Resistance to a broad spectrum of chemotherapeutic agents in cancer cell lines and human tumors has been called multidrug resistance (MDR). Treatment by one agent often results in the development of cross-resistance to different types of cytotoxic drugs. The most frequent mechanism is increased drug efflux, which is mediated by a large family of ATP-binding cassette (ABC) transporters, such as P-glycoprotein (P-gp) and multidrug-resistance-associated proteins (MRP and BCRP).
P-gp, encoded by the ABCB1 gene, was the first identified mammalian multidrug transporter. Overexpression of P-gp causes cancer cells to become resistant to a great variety of structurally and functionally dissimilar antitumor drugs, including vinblastine, vincristine, doxorubicin, daunorubicin, etoposide, teniposide, and paclitaxel. Resistance to multiple drugs associated with reduced drug accumulation in human tumor cells can be conferred by other ABC transporters including the 190-kDa multidrug resistance protein MRP1, MRP2, MXR1 (also known as BCRP or ABCP), and ABCC10 (MRP7).
High levels of drug efflux transporters are characteristic of undifferentiated and stem cells, keeping them isolated from the environment. So any type of de-differentiation of cancer cells is typically accompanied by increased transporter expression and resistance to therapy. Stress pathways have similar effects, and are characteristically induced by drug treatment.

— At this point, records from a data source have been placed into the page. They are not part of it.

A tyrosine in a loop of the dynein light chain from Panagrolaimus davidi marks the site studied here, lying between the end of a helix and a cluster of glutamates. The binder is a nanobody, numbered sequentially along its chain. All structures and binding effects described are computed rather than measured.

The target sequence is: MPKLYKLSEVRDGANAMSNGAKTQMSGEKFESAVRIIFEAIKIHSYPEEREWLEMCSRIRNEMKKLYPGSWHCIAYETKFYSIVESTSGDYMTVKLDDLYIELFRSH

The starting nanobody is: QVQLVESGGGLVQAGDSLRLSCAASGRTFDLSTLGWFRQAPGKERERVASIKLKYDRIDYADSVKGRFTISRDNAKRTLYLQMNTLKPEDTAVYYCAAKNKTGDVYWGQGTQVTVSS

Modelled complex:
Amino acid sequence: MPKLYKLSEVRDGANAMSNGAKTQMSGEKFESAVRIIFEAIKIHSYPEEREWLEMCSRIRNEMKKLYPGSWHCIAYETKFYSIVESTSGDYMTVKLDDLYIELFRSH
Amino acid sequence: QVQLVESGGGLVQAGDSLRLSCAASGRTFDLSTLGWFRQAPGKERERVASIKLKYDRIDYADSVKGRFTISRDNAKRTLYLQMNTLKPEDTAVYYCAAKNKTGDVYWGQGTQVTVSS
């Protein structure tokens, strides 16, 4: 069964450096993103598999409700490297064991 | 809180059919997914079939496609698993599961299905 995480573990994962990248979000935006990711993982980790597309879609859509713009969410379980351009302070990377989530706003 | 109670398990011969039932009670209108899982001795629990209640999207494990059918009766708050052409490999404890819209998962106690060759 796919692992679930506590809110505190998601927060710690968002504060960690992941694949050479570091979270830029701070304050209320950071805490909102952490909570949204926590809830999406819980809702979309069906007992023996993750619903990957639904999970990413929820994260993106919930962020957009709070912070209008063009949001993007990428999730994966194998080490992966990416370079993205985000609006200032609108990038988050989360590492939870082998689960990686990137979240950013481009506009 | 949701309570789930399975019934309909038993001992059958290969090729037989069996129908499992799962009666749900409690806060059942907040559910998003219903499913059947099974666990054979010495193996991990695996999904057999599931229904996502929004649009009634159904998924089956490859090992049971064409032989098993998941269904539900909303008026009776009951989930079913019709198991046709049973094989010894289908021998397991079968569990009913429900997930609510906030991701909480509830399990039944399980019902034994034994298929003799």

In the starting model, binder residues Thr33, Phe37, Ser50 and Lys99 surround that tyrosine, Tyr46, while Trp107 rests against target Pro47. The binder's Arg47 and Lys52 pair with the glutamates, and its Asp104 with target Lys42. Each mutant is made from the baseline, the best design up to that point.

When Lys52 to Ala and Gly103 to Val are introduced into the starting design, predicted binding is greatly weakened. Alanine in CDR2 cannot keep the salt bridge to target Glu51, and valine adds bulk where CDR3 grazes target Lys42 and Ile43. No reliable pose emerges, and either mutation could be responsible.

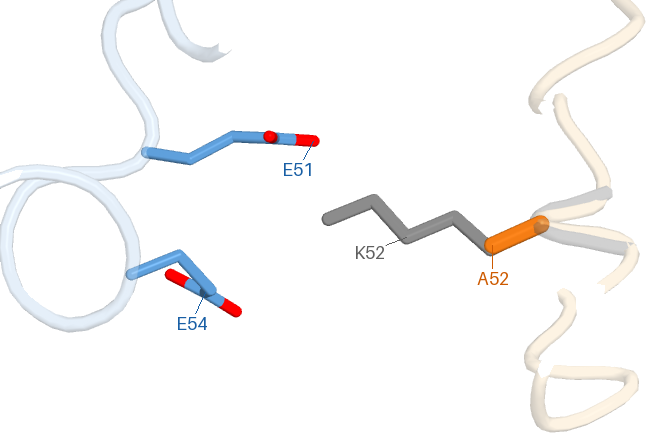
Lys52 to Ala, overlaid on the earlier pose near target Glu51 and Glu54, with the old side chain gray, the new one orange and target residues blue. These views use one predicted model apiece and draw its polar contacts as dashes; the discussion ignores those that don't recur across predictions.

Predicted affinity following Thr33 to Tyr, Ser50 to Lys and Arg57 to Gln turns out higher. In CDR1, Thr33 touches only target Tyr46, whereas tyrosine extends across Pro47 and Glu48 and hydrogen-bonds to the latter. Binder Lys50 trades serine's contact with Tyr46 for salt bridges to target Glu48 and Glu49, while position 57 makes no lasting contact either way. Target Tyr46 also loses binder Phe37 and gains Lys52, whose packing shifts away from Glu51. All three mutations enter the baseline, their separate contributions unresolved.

Among pathways known to affect transporter expression are the Ras/Raf/MEK/ERK cascade which couples signals from cell surface receptors to transcription factors in many cancer-related pathways. The phosphoinositide 3-kinase (PI3K) pathway, a critical signal transduction system linking oncogenes and multiple receptor classes to many essential cellular functions, is perhaps the most commonly activated signaling pathway in human cancer. Its downstream targets include several drug efflux transporters, either through gene expression or other mechanisms. Cyclo-oxygenase-2 (COX-2), an inducible form of the enzyme that catalyzes the first step in the synthesis of prostanoids, has been shown to be overexpressed in a wide range of tumors and possesses proangiogenic and antiapoptotic properties. A close association between MDR and COX-2 expression has been reported in human colon cancer, and is involved in the development of the MDR phenotype in other studies.